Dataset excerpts
###

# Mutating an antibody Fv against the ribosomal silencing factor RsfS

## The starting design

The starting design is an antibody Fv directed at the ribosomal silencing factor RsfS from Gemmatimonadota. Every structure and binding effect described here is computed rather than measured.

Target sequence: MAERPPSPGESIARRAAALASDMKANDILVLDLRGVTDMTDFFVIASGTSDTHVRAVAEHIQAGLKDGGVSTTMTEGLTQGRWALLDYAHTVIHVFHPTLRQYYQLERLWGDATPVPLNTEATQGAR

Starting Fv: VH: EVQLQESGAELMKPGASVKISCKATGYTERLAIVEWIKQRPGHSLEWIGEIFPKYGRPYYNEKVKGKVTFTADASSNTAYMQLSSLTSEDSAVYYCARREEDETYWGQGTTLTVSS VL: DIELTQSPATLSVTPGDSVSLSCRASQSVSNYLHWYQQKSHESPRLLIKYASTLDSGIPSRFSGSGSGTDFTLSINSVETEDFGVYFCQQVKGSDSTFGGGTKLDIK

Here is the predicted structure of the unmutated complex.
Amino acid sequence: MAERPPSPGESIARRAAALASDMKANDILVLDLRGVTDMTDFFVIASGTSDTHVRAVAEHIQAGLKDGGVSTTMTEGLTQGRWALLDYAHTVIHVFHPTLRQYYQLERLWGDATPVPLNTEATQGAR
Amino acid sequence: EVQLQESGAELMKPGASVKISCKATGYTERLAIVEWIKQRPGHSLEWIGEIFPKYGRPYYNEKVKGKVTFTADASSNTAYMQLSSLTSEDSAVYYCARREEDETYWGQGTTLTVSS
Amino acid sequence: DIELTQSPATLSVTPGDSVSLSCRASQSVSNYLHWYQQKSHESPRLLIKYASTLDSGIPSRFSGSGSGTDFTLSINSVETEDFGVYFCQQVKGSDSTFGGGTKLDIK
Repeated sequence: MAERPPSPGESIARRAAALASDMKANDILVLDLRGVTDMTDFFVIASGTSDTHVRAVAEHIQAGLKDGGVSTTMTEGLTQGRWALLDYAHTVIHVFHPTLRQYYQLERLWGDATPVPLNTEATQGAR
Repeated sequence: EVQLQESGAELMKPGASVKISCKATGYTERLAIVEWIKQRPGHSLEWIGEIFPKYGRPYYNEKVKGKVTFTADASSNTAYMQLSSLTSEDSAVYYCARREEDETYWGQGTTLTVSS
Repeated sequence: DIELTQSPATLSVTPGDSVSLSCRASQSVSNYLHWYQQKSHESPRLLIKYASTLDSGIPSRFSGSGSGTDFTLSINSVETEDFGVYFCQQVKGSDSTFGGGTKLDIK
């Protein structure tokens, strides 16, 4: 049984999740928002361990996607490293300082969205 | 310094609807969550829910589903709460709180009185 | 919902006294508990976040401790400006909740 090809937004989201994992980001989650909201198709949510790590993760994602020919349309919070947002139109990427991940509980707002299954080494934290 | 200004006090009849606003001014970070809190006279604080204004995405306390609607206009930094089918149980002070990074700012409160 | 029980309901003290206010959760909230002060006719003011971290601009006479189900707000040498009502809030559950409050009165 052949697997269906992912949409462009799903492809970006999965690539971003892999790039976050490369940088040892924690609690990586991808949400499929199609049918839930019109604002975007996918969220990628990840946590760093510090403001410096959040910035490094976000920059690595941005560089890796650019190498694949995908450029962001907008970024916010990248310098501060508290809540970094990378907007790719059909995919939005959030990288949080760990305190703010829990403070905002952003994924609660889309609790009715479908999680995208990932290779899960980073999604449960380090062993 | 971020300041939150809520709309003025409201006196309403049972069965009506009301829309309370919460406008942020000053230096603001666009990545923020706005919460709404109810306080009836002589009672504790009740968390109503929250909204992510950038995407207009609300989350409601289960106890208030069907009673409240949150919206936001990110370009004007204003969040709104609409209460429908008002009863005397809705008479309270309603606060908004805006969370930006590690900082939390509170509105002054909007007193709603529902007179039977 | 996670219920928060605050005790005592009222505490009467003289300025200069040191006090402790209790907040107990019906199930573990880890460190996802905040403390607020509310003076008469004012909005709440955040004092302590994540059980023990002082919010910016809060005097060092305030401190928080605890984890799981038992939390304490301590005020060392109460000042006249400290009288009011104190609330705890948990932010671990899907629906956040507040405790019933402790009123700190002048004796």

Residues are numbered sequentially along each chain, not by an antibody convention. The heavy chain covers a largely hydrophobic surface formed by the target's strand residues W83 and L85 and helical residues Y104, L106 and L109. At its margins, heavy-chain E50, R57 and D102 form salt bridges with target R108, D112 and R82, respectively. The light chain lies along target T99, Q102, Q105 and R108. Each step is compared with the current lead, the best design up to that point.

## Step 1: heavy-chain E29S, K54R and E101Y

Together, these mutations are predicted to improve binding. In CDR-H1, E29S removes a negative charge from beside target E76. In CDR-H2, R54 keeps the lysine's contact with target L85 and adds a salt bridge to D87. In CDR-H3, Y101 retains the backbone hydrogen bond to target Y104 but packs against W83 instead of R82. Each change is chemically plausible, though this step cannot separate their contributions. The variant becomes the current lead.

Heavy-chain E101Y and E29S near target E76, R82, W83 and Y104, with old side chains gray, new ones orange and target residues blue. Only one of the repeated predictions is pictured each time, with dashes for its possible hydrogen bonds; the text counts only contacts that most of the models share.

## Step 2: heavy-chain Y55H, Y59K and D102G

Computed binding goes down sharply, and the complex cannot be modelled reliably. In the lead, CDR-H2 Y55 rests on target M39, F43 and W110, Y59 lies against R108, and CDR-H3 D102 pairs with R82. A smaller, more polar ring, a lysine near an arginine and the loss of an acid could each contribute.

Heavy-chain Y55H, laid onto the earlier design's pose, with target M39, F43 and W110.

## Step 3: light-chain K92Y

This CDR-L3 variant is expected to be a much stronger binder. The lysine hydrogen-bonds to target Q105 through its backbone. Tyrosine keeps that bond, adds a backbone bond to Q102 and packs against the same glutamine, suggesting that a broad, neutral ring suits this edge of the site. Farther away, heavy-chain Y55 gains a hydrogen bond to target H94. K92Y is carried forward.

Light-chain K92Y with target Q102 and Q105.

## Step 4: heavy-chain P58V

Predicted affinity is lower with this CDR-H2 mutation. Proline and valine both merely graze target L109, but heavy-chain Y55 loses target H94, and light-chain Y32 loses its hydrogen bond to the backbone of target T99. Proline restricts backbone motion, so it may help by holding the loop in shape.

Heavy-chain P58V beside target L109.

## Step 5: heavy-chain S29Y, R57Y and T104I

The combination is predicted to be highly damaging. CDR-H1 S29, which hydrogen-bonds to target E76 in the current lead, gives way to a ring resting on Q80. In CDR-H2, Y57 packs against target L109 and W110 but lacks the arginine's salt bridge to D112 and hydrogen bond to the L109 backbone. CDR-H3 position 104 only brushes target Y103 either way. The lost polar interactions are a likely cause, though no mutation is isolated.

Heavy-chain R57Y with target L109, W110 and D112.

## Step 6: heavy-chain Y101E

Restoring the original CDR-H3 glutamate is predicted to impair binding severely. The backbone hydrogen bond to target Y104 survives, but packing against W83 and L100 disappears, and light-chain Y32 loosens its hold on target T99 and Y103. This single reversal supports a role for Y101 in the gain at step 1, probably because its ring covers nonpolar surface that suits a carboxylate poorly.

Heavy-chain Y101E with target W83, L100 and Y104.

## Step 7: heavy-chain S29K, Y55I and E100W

###

= WHAT YOU HAVE TO DO =
Retype the entries above exactly, but only from the line containing "Light-chain K92Y with target Q102 and Q105." through the line containing "## Step 6: heavy-chain Y101E", both included.

= ANSWER FOR THIS EXERCISE =
Light-chain K92Y with target Q102 and Q105.

## Step 4: heavy-chain P58V

Predicted affinity is lower with this CDR-H2 mutation. Proline and valine both merely graze target L109, but heavy-chain Y55 loses target H94, and light-chain Y32 loses its hydrogen bond to the backbone of target T99. Proline restricts backbone motion, so it may help by holding the loop in shape.

Heavy-chain P58V beside target L109.

## Step 5: heavy-chain S29Y, R57Y and T104I

The combination is predicted to be highly damaging. CDR-H1 S29, which hydrogen-bonds to target E76 in the current lead, gives way to a ring resting on Q80. In CDR-H2, Y57 packs against target L109 and W110 but lacks the arginine's salt bridge to D112 and hydrogen bond to the L109 backbone. CDR-H3 position 104 only brushes target Y103 either way. The lost polar interactions are a likely cause, though no mutation is isolated.

Heavy-chain R57Y with target L109, W110 and D112.

## Step 6: heavy-chain Y101E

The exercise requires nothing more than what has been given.